(L-R) Shou Zi Chew, CEO of TikTok, Linda Yaccarino, CEO of X, and Mark Zuckerberg, CEO of Meta testify before the Senate Judiciary Committee at the Dirksen Senate Office Building on January 31, 2024 in Washington, DC.
Alex Wong | Getty Images
“We could regulate you out of business if we wanted to,” a frustrated Sen. Thom Tillis, R-N.C. told Meta CEO Mark Zuckerberg, TikTok CEO Shou Zi Chew, X CEO Linda Yaccarino and other top social media company leaders Wednesday during a Senate hearing.
Tillis and other lawmakers accused the tech executives of failing to protect children from sexual exploitation on their respective social media platforms. The hearing before the Senate Judiciary Committee was tense and frequently emotional, held in a committee room filled to capacity with guests, many of them the parents of children targeted by online predators.
In one memorable exchange, Sen. Josh Hawley, R-Mo., compelled Zuckerberg to stand up and apologize directly to parents who believed that Meta’s Facebook and Instagram apps had contributed to the death of their children.
“No one should have to go through the things that your families have suffered,” Zuckerberg told the parents.
Yet overall, the hearing featured more raw emotion than it did imminent regulation. This reality was visible in the fact that both Meta and Snap shares were relatively flat in after-hours trading on Wednesday, at $391 and $15.94, respectively.
It appears Wall Street doesn’t expect the tech firms to take any significant financial hits to their businesses from Congress, at least not yet.
To be sure, both Republican and Democratic senators were united in their conviction that social media firms are failing the American public and directly harming young people.
Still, it takes time for bills to get passed, and all of these social media firms are still getting slammed for child-safety related issues, which could keep the topic fresh in the minds of politicians.
Child-safety and anti-big tech advocates are optimistic that the senate hearing will help kickstart efforts to regulate social media firms via proposed bills like the Stop CSAM Act and the Kids Online Safety Act, or KOSA.
But lawmakers have grilled tech CEOs in the past over issues related to antitrust and data privacy blunders, and they haven’t been able to pass legislation that would change the way the companies operate.
“I think we have to understand that there should be an inherent motivation for you to get this right,” Tillis said. “Or Congress will make a decision that could potentially put you out of business.”
But shortly after Tillis mentioned the idea of tough regulation, he pivoted to a commonly held belief by the pro-business community that over regulation will benefit foreign companies.
“If we ultimately destroy your ability to create value, and drive you out of business, that evil people will find another way to get to these children,” Tillis said.
Lawmakers largely focused on Meta during the hearing, given the company’s enormous user base, high-profile data privacy blunders, and recent lawsuits, including the one recently filed by New Mexico’s attorney general that alleged the profitable company isn’t adequately safeguarding its young users from sexual predators.
The penalties for these lawsuits could be high for the company, depending on their outcome.
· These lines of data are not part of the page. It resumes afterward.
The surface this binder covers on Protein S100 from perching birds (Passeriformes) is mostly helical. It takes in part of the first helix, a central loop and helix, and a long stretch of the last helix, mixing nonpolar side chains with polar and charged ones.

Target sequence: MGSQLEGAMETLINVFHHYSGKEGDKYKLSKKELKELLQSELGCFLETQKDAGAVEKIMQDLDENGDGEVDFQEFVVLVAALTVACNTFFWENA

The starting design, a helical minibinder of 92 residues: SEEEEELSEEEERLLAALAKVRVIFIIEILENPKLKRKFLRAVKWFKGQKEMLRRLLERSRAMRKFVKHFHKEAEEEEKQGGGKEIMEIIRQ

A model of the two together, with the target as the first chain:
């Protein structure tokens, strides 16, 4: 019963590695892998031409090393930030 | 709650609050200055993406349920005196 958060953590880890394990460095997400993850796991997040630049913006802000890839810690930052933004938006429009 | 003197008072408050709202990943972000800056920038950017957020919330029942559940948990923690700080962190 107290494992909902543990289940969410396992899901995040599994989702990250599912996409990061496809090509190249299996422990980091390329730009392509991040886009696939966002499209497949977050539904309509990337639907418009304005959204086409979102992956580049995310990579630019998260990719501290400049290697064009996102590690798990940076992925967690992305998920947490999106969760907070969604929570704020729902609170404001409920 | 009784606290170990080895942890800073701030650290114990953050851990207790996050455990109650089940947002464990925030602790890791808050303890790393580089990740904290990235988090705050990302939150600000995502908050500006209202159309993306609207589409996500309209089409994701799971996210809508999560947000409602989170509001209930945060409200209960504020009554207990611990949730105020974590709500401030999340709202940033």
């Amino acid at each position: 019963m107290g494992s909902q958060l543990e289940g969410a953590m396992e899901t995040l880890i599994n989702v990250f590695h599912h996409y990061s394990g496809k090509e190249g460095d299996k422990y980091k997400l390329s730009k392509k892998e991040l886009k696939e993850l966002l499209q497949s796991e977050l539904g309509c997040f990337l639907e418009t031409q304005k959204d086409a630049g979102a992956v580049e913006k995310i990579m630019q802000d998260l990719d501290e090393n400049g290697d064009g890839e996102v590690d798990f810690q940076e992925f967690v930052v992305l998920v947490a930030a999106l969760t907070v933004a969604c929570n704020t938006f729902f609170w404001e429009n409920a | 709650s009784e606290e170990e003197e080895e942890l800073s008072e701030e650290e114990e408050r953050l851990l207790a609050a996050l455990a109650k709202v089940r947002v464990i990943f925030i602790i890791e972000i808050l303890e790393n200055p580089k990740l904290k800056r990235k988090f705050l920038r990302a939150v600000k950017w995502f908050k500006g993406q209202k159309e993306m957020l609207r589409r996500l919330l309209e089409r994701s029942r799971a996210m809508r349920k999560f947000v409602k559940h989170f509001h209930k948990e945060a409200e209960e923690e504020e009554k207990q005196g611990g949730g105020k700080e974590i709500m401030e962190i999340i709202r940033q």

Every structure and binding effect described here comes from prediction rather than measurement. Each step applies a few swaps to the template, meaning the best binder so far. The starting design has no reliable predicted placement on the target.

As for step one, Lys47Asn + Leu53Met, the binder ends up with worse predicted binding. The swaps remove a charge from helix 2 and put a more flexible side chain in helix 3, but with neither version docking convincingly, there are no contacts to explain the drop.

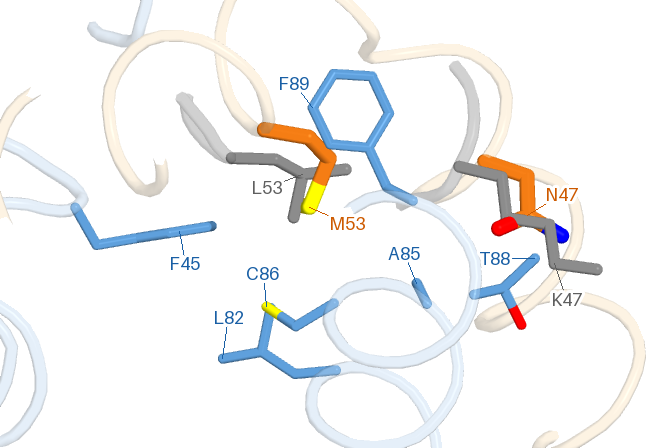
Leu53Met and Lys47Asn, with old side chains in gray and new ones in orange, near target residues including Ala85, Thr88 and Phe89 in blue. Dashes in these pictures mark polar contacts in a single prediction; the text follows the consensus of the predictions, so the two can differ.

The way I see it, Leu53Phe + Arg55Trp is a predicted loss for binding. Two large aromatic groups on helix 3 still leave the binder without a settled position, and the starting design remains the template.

Indeed, the social networking giant paid $725 million in 2022 to settle a class action lawsuit stemming from its Cambridge Analytica scandal. That same year, its shares were in free-fall, due in part to a weak economy and the effects of the Apple iOS privacy update that made it more difficult for companies to track users across the web.
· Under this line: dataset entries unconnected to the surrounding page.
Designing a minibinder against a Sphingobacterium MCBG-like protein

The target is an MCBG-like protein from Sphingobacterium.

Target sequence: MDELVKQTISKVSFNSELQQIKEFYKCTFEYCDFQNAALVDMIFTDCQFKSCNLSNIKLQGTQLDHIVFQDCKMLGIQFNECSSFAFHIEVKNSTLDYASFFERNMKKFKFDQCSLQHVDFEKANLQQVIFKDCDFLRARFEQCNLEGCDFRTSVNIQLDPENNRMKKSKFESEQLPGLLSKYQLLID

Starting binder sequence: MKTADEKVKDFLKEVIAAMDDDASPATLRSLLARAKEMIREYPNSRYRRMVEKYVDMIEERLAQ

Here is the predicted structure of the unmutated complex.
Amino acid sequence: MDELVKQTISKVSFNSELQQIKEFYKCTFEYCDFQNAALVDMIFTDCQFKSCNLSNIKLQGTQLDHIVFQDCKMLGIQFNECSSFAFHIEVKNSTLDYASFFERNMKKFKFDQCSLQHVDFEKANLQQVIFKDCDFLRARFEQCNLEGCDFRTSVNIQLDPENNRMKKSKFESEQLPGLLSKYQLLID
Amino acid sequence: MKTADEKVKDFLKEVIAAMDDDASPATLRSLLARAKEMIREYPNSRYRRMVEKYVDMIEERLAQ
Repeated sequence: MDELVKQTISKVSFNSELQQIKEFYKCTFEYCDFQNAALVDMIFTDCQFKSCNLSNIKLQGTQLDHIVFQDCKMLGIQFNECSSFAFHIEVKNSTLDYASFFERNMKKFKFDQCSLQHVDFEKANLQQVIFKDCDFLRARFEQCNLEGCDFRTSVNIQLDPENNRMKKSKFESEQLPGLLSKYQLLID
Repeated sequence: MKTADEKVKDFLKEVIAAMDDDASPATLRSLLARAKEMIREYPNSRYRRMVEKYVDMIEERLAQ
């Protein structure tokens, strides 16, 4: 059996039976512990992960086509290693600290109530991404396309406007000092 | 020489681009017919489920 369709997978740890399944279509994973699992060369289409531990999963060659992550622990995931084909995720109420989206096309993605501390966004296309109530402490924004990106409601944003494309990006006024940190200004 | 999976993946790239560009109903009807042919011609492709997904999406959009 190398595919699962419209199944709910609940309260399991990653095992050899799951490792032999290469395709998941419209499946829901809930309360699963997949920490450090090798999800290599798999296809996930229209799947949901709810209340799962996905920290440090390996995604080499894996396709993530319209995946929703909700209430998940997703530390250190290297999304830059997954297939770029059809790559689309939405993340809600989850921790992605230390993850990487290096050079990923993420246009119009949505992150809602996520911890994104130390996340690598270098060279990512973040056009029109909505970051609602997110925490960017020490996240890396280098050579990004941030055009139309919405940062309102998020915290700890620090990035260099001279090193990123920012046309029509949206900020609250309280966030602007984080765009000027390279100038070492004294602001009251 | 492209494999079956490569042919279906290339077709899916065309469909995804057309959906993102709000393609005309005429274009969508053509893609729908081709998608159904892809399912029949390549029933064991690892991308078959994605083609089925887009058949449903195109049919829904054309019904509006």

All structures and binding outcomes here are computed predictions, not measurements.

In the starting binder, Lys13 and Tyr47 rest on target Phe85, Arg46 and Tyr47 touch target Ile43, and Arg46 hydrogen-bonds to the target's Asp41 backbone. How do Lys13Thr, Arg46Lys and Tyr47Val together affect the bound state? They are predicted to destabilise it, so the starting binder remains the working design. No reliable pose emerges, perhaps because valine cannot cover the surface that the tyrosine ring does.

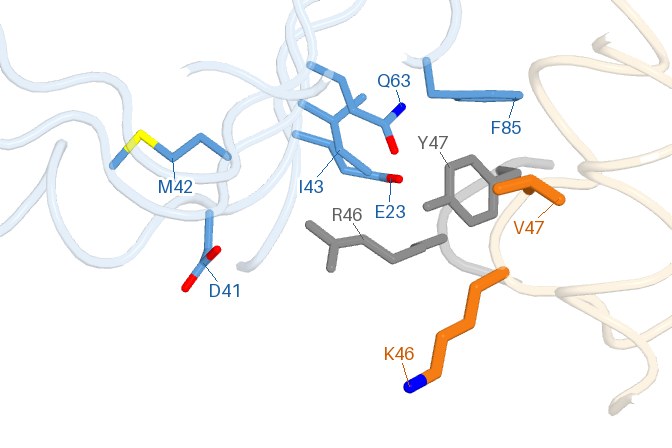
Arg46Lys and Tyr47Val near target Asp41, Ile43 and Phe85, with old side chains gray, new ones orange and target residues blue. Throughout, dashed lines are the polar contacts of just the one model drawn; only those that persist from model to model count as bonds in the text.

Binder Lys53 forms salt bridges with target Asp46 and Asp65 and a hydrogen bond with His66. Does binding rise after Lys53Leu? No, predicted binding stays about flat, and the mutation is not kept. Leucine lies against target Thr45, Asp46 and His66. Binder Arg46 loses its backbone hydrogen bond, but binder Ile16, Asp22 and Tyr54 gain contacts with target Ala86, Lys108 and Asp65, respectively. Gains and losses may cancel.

For now, Meta’s business continues to rebound after its disastrous 2022, with its advertising business partially lifted by what the company’s finance chief has previously said are unnamed “Chinese retailers.”
Advertising experts and analysts believe these retailers include the fast-rising startups Temu and Shein, two companies that U.S. lawmakers have previously complained are unfairly benefiting from certain trade rules because of their connections to China.
Lawmakers have increasingly sounded alarms over Chinese companies, and during this hearing, peppered TikTok’s Chew with questions about the social network’s Chinese owner, ByteDance.
Sen. Tom Cotton, R-Ark., in particular, interrogated Chew about China, even asking the executive whether he has “ever been a member of the Chinese Communist Party.”
“Senator, I’m Singaporean,” Chew said.